Indice
- 1° cosa – primo gennaio
- 2° cosa – vivo che parla, morto che ascolta
- 3° cosa – dirselo, sempre
- 4° cosa – telefono amico
- 5° cosa – il portagioie della nonna Liliana
1° cosa – primo gennaio
– Sasha ma che fai?
– Metto una tua foto. Ho bisogno di vederti.
– Daaaaaai.
– Abbiamo tutti bisogno di vederti. C’è una chat solo per le tue foto. Anzi, io sono in una chat con le tue foto, e ho capito che quanto meno ce n’è un’altra.
– Manzomma.
– Eh, così t’inzigni, come dicono in Sicilia.
– Daaai, smettetela.
– Ma smetti tu e torna indietro! Ma che, si fa così?
– Oramai sono di qua.
– E digli che hanno sbagliato! Lo sai anche tu, che hanno sbagliato, e che devi tornare! Non puoi mica stare di là, devi stare di qua.

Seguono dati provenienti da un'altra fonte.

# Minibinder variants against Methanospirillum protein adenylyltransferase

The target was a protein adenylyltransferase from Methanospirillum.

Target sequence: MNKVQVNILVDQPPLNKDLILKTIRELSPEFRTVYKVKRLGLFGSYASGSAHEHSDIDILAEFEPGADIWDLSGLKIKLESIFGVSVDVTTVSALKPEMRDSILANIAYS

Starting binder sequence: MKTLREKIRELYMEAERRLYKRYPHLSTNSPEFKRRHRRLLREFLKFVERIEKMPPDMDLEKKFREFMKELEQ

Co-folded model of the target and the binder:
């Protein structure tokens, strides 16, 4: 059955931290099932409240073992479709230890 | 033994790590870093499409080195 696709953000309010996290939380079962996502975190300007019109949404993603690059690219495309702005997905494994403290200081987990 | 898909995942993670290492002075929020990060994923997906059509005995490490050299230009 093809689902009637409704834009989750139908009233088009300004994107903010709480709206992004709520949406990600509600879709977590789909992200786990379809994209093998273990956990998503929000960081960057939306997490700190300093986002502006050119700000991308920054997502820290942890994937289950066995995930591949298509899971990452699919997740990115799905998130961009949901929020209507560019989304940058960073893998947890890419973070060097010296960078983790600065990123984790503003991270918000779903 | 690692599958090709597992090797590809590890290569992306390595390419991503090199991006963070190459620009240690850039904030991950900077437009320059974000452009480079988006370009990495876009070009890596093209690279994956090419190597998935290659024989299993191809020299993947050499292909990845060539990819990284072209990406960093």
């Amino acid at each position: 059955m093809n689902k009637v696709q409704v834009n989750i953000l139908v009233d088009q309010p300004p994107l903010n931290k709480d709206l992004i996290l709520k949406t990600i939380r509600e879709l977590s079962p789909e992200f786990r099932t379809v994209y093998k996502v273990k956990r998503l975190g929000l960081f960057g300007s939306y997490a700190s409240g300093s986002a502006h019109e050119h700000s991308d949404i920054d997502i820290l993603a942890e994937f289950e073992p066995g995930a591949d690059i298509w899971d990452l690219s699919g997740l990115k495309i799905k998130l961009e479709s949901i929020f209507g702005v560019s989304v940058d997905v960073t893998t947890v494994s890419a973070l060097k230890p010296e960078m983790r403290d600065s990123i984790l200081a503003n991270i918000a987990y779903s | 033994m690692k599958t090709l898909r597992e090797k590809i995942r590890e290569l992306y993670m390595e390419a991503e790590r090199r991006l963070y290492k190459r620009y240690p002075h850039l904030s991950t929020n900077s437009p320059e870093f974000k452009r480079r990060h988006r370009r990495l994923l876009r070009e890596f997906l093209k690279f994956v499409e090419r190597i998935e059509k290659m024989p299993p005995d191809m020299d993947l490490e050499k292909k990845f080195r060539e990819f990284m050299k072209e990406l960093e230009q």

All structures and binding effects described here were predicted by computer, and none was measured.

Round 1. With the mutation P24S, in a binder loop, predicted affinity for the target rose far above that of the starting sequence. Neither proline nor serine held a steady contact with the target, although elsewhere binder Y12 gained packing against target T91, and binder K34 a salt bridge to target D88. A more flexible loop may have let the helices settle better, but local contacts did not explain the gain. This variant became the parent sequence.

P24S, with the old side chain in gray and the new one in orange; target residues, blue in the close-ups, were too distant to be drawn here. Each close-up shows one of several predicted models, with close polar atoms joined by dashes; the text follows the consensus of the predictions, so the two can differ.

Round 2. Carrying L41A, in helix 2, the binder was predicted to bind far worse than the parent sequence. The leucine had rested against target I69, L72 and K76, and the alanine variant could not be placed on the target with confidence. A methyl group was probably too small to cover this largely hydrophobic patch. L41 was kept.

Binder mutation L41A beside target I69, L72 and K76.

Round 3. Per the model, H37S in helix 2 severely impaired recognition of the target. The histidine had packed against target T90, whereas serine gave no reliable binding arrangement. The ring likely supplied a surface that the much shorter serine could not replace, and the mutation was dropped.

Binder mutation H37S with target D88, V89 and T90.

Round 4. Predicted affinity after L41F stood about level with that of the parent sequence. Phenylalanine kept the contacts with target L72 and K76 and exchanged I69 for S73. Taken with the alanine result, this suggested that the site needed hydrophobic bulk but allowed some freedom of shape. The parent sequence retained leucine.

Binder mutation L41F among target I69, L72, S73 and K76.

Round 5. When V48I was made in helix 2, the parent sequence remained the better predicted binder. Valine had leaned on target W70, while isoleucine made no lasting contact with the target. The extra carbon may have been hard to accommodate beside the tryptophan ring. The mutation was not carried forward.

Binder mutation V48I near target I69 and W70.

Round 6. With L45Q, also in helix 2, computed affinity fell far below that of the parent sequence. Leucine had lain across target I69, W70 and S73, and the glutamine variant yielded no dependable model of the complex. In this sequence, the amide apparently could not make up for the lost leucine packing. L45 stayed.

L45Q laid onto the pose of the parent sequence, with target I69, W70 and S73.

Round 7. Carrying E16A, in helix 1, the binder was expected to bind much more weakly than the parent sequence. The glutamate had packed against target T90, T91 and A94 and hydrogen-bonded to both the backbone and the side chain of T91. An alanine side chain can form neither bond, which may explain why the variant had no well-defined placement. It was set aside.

– Sì sì glielo dico, voi intanto togliete le foto.
– Guarda com’eri bello.
– Saaaaashaaaa
– Non te la prendere con me, io ne ho anche poche. Pensa quante ne ha Lorenzo. Ti aveva pure fatto un servizio, in barca, con quel golf di shetland marrone… l’ho visto ora nella chat.
– E dai.
– Guidino, non possiamo stare di qua senza di te.
– Ma io non posso tornare. Vi aspetto! Vi aspetto tutti!
– AHAHAHA
– Oh, basta piangere.
– Guarda, solo perché so che appena arrivo di là ti ci trovo. Stai subito all’entrata, vero?
– Ti aspetto all’entrata, tranquilla.
2° cosa – vivo che parla, morto che ascolta
“Ma lui lo sa”, mi ha risposto Silvia quando le ho scritto che non potevo andare al funerale di Guido perché avevo il Covid, e la cosa mi era molto pesante.
“Sì, lo sa”, mi sono detta con sicurezza.
Non può non saperlo, non può non vederlo, quanto dolore sto provando. Lo emano come un campo magnetico di rabbia e disperazione che travolge tutto e lascia macerie alle sue spalle.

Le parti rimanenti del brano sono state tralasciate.